- Required action:
Would you transcribe the entries below, beginning at the line with "L103F with target" and ending after the line with "G102F and D105N near target Ser85.", exactly, with no picture and nothing more?

- Task inputs:
============================================================

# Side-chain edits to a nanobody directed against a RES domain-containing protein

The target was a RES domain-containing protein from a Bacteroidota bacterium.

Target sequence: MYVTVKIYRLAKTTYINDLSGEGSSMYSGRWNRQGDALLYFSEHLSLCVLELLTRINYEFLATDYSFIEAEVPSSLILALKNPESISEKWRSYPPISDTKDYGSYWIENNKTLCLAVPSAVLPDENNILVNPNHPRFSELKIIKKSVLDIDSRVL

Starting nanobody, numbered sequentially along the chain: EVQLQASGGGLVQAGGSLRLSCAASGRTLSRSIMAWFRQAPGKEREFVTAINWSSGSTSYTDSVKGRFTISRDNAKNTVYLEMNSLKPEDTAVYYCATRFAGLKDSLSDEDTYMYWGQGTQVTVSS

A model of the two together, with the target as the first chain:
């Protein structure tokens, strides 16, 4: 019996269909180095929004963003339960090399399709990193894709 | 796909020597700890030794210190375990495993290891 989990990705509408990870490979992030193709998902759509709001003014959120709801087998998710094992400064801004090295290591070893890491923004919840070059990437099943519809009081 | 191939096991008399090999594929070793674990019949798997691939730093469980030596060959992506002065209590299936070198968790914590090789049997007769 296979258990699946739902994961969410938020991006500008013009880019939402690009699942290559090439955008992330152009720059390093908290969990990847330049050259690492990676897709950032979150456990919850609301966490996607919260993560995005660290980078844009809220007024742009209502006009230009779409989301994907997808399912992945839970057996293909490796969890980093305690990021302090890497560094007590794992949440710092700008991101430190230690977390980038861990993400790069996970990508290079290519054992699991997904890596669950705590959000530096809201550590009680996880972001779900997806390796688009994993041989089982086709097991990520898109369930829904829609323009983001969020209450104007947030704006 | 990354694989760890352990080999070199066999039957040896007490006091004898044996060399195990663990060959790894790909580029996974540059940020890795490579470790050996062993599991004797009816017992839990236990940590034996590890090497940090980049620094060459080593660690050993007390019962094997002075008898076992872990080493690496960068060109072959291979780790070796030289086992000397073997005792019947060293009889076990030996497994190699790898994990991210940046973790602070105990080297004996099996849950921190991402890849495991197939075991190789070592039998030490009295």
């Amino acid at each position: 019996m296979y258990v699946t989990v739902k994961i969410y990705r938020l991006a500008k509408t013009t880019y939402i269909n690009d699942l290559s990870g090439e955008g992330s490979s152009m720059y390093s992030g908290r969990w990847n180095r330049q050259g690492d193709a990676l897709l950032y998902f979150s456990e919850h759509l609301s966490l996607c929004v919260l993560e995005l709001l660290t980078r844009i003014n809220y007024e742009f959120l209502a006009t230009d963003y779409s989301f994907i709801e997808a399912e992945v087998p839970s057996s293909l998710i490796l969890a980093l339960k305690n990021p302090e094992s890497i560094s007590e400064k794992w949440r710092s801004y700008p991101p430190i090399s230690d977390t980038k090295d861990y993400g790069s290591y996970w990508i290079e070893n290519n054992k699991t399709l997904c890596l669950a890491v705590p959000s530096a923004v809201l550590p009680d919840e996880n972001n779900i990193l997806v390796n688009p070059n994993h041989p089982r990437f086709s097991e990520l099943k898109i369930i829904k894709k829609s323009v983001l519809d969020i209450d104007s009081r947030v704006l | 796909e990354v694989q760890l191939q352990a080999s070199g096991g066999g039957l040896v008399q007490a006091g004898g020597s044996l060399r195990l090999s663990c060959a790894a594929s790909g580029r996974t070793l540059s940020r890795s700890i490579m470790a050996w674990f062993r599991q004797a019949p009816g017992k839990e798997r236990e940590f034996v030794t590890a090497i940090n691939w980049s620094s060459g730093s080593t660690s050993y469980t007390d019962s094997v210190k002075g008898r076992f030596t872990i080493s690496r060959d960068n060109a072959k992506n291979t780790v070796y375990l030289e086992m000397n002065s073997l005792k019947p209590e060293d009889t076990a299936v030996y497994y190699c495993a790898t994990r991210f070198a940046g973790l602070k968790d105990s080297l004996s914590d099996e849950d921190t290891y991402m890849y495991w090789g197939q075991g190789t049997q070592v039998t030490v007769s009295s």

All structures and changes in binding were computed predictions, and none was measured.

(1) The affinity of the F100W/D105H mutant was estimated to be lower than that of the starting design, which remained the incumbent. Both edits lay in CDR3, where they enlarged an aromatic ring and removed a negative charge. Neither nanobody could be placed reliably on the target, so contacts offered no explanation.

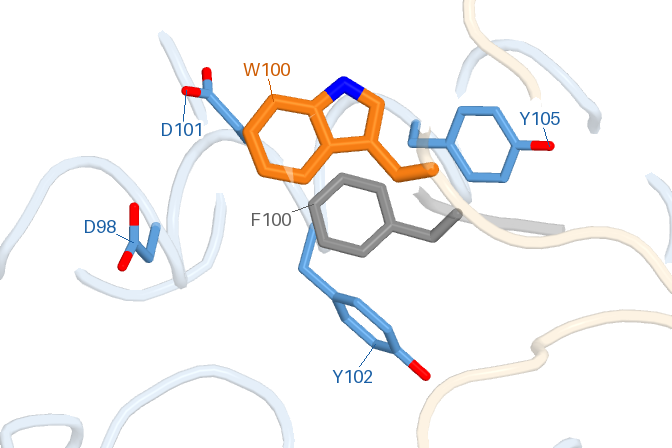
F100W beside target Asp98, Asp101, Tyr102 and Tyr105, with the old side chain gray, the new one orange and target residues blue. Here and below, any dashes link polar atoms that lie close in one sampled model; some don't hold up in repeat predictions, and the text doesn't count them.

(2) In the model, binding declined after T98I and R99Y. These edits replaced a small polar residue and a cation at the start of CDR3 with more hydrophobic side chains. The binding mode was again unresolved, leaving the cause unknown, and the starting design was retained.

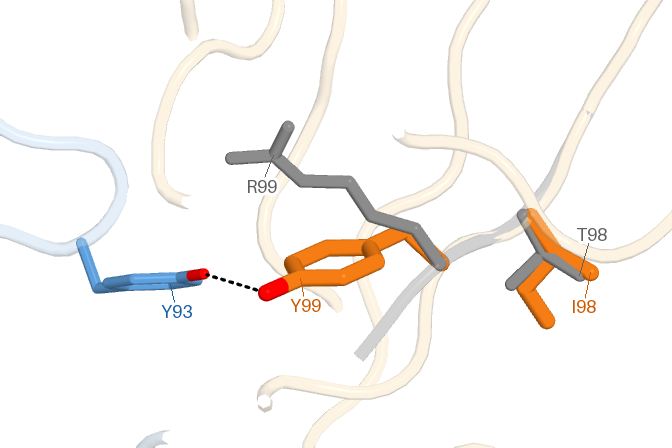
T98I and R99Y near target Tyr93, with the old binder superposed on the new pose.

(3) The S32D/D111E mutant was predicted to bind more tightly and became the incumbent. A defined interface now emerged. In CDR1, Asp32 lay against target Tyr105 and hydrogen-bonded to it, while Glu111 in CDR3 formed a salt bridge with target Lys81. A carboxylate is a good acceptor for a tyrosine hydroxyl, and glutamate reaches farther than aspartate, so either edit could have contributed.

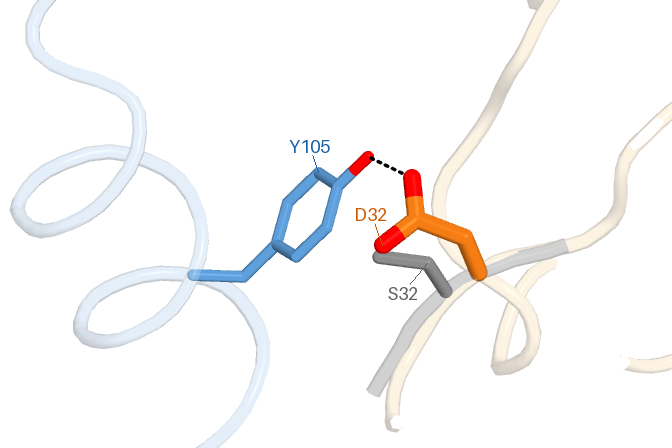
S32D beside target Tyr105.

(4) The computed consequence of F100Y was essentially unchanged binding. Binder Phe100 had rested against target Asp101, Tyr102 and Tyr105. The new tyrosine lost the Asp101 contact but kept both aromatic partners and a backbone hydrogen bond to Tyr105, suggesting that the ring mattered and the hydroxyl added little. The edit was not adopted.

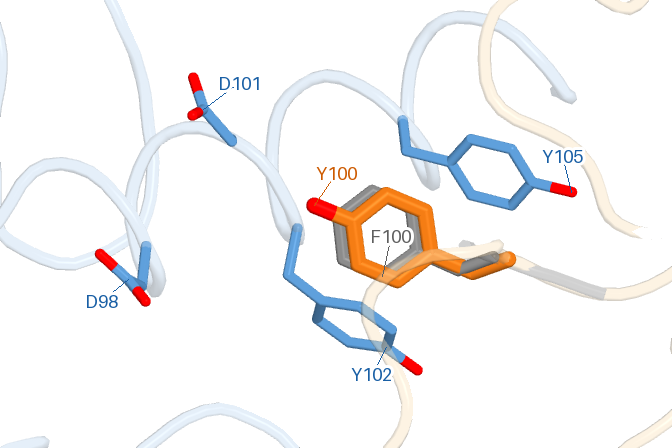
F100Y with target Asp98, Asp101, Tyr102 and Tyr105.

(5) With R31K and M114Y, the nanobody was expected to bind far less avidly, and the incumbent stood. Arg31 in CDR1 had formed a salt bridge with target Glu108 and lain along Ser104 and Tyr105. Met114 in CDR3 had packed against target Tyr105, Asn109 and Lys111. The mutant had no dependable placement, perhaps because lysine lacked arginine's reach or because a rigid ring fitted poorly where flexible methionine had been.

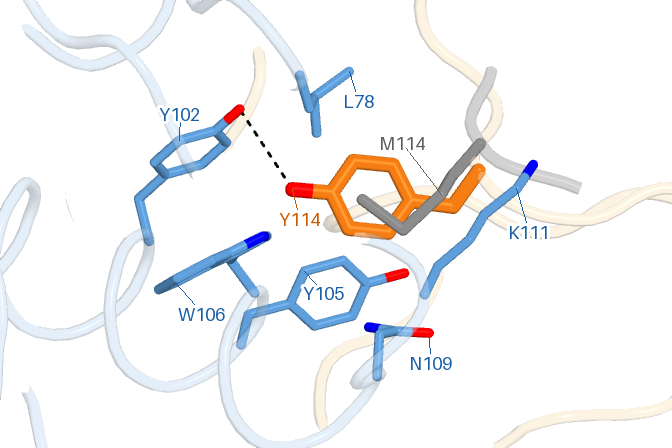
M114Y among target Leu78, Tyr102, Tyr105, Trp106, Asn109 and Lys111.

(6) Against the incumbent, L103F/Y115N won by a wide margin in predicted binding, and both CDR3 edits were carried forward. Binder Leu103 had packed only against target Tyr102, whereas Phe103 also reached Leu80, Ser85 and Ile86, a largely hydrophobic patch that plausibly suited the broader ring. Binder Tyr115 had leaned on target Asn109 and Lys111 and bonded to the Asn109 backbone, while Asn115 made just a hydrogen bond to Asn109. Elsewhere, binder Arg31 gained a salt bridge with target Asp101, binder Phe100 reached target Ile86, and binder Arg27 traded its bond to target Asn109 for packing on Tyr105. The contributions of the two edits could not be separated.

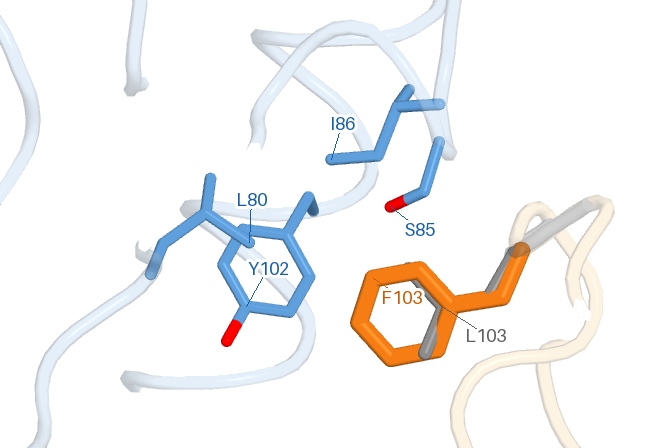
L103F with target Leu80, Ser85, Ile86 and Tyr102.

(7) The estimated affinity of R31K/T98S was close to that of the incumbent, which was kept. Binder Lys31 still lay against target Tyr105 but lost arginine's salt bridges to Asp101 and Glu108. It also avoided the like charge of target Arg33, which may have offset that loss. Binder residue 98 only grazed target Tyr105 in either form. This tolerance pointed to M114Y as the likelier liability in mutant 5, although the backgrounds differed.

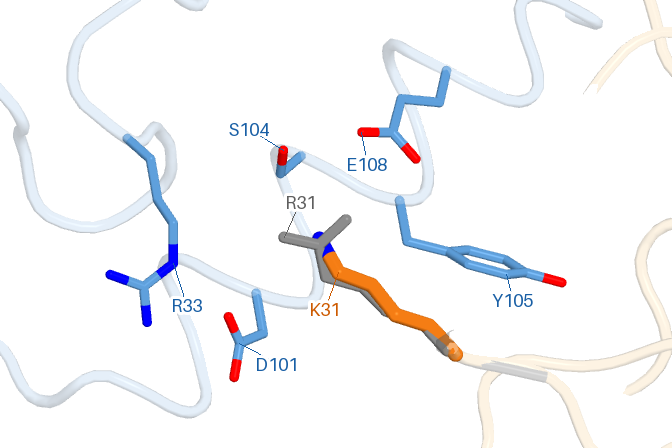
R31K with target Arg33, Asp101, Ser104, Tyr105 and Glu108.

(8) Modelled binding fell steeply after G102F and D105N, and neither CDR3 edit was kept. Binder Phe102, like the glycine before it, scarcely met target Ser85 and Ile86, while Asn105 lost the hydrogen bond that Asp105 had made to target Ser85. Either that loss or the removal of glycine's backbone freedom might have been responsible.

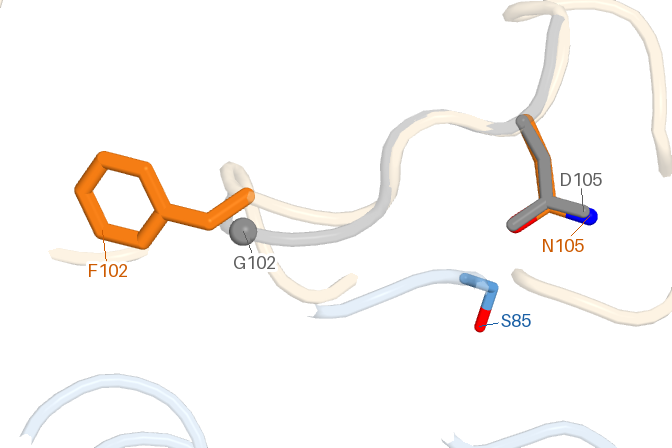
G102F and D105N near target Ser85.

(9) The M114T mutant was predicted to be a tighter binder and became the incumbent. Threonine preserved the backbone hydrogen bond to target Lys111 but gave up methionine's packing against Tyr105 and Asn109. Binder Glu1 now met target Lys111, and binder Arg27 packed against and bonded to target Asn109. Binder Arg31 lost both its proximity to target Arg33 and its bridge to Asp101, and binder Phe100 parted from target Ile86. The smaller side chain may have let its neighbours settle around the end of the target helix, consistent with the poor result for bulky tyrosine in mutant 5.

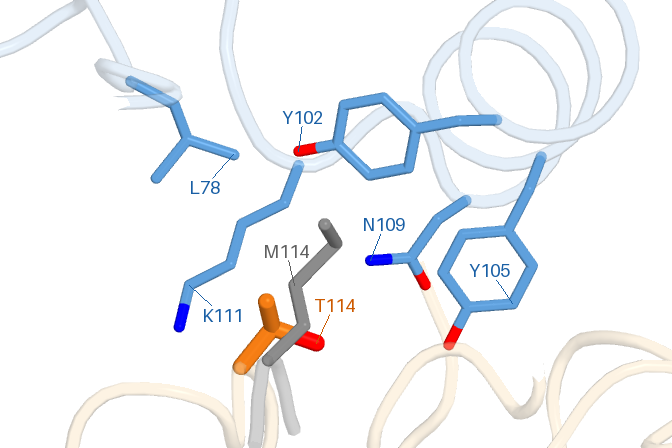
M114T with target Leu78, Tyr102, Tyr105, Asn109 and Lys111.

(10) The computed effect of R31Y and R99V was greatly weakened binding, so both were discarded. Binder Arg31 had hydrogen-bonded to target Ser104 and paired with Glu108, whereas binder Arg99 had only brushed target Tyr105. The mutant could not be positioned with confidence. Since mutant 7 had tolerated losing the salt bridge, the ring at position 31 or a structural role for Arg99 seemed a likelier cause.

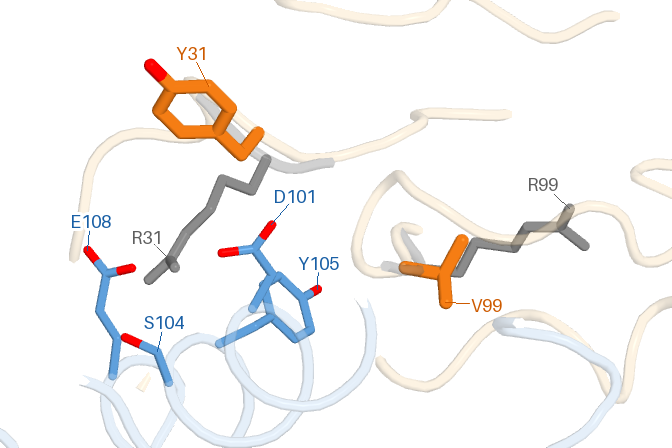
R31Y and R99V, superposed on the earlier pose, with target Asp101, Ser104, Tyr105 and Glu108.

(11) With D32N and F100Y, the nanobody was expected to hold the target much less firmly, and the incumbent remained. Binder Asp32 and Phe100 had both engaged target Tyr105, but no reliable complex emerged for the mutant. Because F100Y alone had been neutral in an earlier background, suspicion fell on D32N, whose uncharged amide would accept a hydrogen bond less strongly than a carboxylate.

============================================================

- Expected output:
L103F with target Leu80, Ser85, Ile86 and Tyr102.

(7) The estimated affinity of R31K/T98S was close to that of the incumbent, which was kept. Binder Lys31 still lay against target Tyr105 but lost arginine's salt bridges to Asp101 and Glu108. It also avoided the like charge of target Arg33, which may have offset that loss. Binder residue 98 only grazed target Tyr105 in either form. This tolerance pointed to M114Y as the likelier liability in mutant 5, although the backgrounds differed.

R31K with target Arg33, Asp101, Ser104, Tyr105 and Glu108.

(8) Modelled binding fell steeply after G102F and D105N, and neither CDR3 edit was kept. Binder Phe102, like the glycine before it, scarcely met target Ser85 and Ile86, while Asn105 lost the hydrogen bond that Asp105 had made to target Ser85. Either that loss or the removal of glycine's backbone freedom might have been responsible.

G102F and D105N near target Ser85.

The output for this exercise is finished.